**Work task:** Each record that follows is to be reproduced character for character, pictures excepted.

[Extracted records]
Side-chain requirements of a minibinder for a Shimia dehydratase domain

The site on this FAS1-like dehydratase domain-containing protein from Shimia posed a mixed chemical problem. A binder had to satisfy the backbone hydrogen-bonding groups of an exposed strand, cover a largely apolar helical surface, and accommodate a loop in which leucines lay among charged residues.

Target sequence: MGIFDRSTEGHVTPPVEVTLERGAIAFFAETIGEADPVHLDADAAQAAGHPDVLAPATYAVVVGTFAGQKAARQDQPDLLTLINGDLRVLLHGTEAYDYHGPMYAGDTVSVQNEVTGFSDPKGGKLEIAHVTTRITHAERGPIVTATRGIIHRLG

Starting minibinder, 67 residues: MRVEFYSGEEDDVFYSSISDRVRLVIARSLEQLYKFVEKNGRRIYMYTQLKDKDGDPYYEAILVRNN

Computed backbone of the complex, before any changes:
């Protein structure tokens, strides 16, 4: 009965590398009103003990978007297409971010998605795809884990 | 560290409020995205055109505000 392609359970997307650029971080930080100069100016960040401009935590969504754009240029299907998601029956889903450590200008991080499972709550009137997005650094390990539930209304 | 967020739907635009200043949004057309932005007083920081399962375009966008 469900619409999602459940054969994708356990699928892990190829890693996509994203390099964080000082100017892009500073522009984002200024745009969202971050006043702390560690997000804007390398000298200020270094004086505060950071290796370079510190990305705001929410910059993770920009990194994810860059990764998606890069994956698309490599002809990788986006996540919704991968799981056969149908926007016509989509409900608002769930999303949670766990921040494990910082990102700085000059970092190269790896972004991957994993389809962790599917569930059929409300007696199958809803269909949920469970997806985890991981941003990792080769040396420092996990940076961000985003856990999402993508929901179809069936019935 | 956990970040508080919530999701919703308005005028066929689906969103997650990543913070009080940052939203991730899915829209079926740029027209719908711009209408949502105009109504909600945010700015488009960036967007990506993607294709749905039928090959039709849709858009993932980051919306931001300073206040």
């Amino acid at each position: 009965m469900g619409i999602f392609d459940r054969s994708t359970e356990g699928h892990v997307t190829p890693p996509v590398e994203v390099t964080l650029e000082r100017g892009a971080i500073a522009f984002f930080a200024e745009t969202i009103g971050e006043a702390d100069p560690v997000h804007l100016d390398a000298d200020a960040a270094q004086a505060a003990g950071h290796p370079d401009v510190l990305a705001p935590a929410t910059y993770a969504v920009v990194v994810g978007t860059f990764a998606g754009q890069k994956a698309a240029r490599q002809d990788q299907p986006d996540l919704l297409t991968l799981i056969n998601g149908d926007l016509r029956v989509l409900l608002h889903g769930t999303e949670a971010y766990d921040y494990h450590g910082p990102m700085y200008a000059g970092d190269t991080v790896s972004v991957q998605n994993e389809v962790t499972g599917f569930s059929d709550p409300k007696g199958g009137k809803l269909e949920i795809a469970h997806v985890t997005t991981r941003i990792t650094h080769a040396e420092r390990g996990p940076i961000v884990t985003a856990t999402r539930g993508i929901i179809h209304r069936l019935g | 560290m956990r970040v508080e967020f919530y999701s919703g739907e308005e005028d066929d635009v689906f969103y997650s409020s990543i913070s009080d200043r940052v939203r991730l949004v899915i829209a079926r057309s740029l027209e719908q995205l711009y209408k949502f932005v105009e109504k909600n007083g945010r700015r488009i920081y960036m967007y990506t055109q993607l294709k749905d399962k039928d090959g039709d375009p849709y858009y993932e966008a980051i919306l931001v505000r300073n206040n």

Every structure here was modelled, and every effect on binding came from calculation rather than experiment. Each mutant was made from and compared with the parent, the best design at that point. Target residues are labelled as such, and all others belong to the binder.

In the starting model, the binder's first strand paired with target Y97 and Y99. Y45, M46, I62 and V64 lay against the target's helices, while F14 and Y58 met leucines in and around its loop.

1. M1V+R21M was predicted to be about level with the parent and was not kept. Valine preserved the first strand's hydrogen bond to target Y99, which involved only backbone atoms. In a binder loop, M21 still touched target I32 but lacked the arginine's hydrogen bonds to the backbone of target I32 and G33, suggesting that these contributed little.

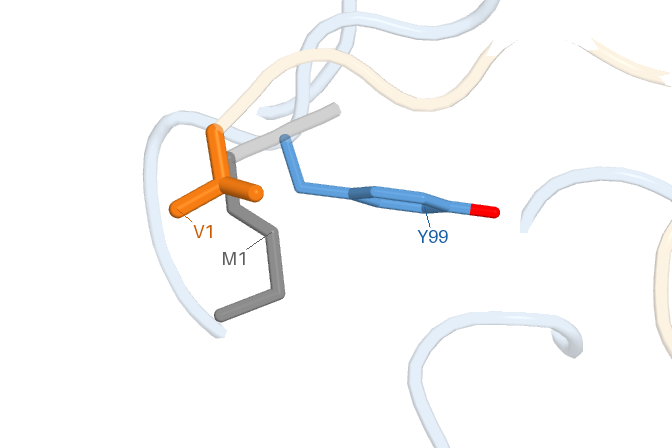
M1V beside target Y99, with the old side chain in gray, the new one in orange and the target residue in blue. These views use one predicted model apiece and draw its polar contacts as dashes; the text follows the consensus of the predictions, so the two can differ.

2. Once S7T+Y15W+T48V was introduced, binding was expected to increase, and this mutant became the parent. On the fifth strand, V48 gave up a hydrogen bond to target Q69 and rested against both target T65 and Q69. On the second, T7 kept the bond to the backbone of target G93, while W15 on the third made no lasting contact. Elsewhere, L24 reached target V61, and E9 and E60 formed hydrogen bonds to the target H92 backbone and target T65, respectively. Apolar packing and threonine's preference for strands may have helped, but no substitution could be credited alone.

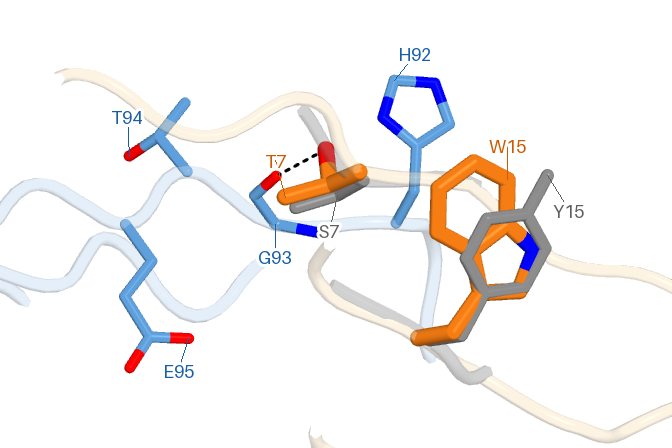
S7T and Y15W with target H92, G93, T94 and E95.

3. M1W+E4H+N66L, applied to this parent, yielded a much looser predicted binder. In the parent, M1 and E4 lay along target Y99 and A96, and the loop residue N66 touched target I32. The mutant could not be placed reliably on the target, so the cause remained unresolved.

**Response to the task:**
Side-chain requirements of a minibinder for a Shimia dehydratase domain

The site on this FAS1-like dehydratase domain-containing protein from Shimia posed a mixed chemical problem. A binder had to satisfy the backbone hydrogen-bonding groups of an exposed strand, cover a largely apolar helical surface, and accommodate a loop in which leucines lay among charged residues.

Target sequence: MGIFDRSTEGHVTPPVEVTLERGAIAFFAETIGEADPVHLDADAAQAAGHPDVLAPATYAVVVGTFAGQKAARQDQPDLLTLINGDLRVLLHGTEAYDYHGPMYAGDTVSVQNEVTGFSDPKGGKLEIAHVTTRITHAERGPIVTATRGIIHRLG

Starting minibinder, 67 residues: MRVEFYSGEEDDVFYSSISDRVRLVIARSLEQLYKFVEKNGRRIYMYTQLKDKDGDPYYEAILVRNN

Computed backbone of the complex, before any changes:
């Protein structure tokens, strides 16, 4: 009965590398009103003990978007297409971010998605795809884990 | 560290409020995205055109505000 392609359970997307650029971080930080100069100016960040401009935590969504754009240029299907998601029956889903450590200008991080499972709550009137997005650094390990539930209304 | 967020739907635009200043949004057309932005007083920081399962375009966008 469900619409999602459940054969994708356990699928892990190829890693996509994203390099964080000082100017892009500073522009984002200024745009969202971050006043702390560690997000804007390398000298200020270094004086505060950071290796370079510190990305705001929410910059993770920009990194994810860059990764998606890069994956698309490599002809990788986006996540919704991968799981056969149908926007016509989509409900608002769930999303949670766990921040494990910082990102700085000059970092190269790896972004991957994993389809962790599917569930059929409300007696199958809803269909949920469970997806985890991981941003990792080769040396420092996990940076961000985003856990999402993508929901179809069936019935 | 956990970040508080919530999701919703308005005028066929689906969103997650990543913070009080940052939203991730899915829209079926740029027209719908711009209408949502105009109504909600945010700015488009960036967007990506993607294709749905039928090959039709849709858009993932980051919306931001300073206040």
């Amino acid at each position: 009965m469900g619409i999602f392609d459940r054969s994708t359970e356990g699928h892990v997307t190829p890693p996509v590398e994203v390099t964080l650029e000082r100017g892009a971080i500073a522009f984002f930080a200024e745009t969202i009103g971050e006043a702390d100069p560690v997000h804007l100016d390398a000298d200020a960040a270094q004086a505060a003990g950071h290796p370079d401009v510190l990305a705001p935590a929410t910059y993770a969504v920009v990194v994810g978007t860059f990764a998606g754009q890069k994956a698309a240029r490599q002809d990788q299907p986006d996540l919704l297409t991968l799981i056969n998601g149908d926007l016509r029956v989509l409900l608002h889903g769930t999303e949670a971010y766990d921040y494990h450590g910082p990102m700085y200008a000059g970092d190269t991080v790896s972004v991957q998605n994993e389809v962790t499972g599917f569930s059929d709550p409300k007696g199958g009137k809803l269909e949920i795809a469970h997806v985890t997005t991981r941003i990792t650094h080769a040396e420092r390990g996990p940076i961000v884990t985003a856990t999402r539930g993508i929901i179809h209304r069936l019935g | 560290m956990r970040v508080e967020f919530y999701s919703g739907e308005e005028d066929d635009v689906f969103y997650s409020s990543i913070s009080d200043r940052v939203r991730l949004v899915i829209a079926r057309s740029l027209e719908q995205l711009y209408k949502f932005v105009e109504k909600n007083g945010r700015r488009i920081y960036m967007y990506t055109q993607l294709k749905d399962k039928d090959g039709d375009p849709y858009y993932e966008a980051i919306l931001v505000r300073n206040n």

Every structure here was modelled, and every effect on binding came from calculation rather than experiment. Each mutant was made from and compared with the parent, the best design at that point. Target residues are labelled as such, and all others belong to the binder.

In the starting model, the binder's first strand paired with target Y97 and Y99. Y45, M46, I62 and V64 lay against the target's helices, while F14 and Y58 met leucines in and around its loop.

1. M1V+R21M was predicted to be about level with the parent and was not kept. Valine preserved the first strand's hydrogen bond to target Y99, which involved only backbone atoms. In a binder loop, M21 still touched target I32 but lacked the arginine's hydrogen bonds to the backbone of target I32 and G33, suggesting that these contributed little.

M1V beside target Y99, with the old side chain in gray, the new one in orange and the target residue in blue. These views use one predicted model apiece and draw its polar contacts as dashes; the text follows the consensus of the predictions, so the two can differ.

2. Once S7T+Y15W+T48V was introduced, binding was expected to increase, and this mutant became the parent. On the fifth strand, V48 gave up a hydrogen bond to target Q69 and rested against both target T65 and Q69. On the second, T7 kept the bond to the backbone of target G93, while W15 on the third made no lasting contact. Elsewhere, L24 reached target V61, and E9 and E60 formed hydrogen bonds to the target H92 backbone and target T65, respectively. Apolar packing and threonine's preference for strands may have helped, but no substitution could be credited alone.

S7T and Y15W with target H92, G93, T94 and E95.

3. M1W+E4H+N66L, applied to this parent, yielded a much looser predicted binder. In the parent, M1 and E4 lay along target Y99 and A96, and the loop residue N66 touched target I32. The mutant could not be placed reliably on the target, so the cause remained unresolved.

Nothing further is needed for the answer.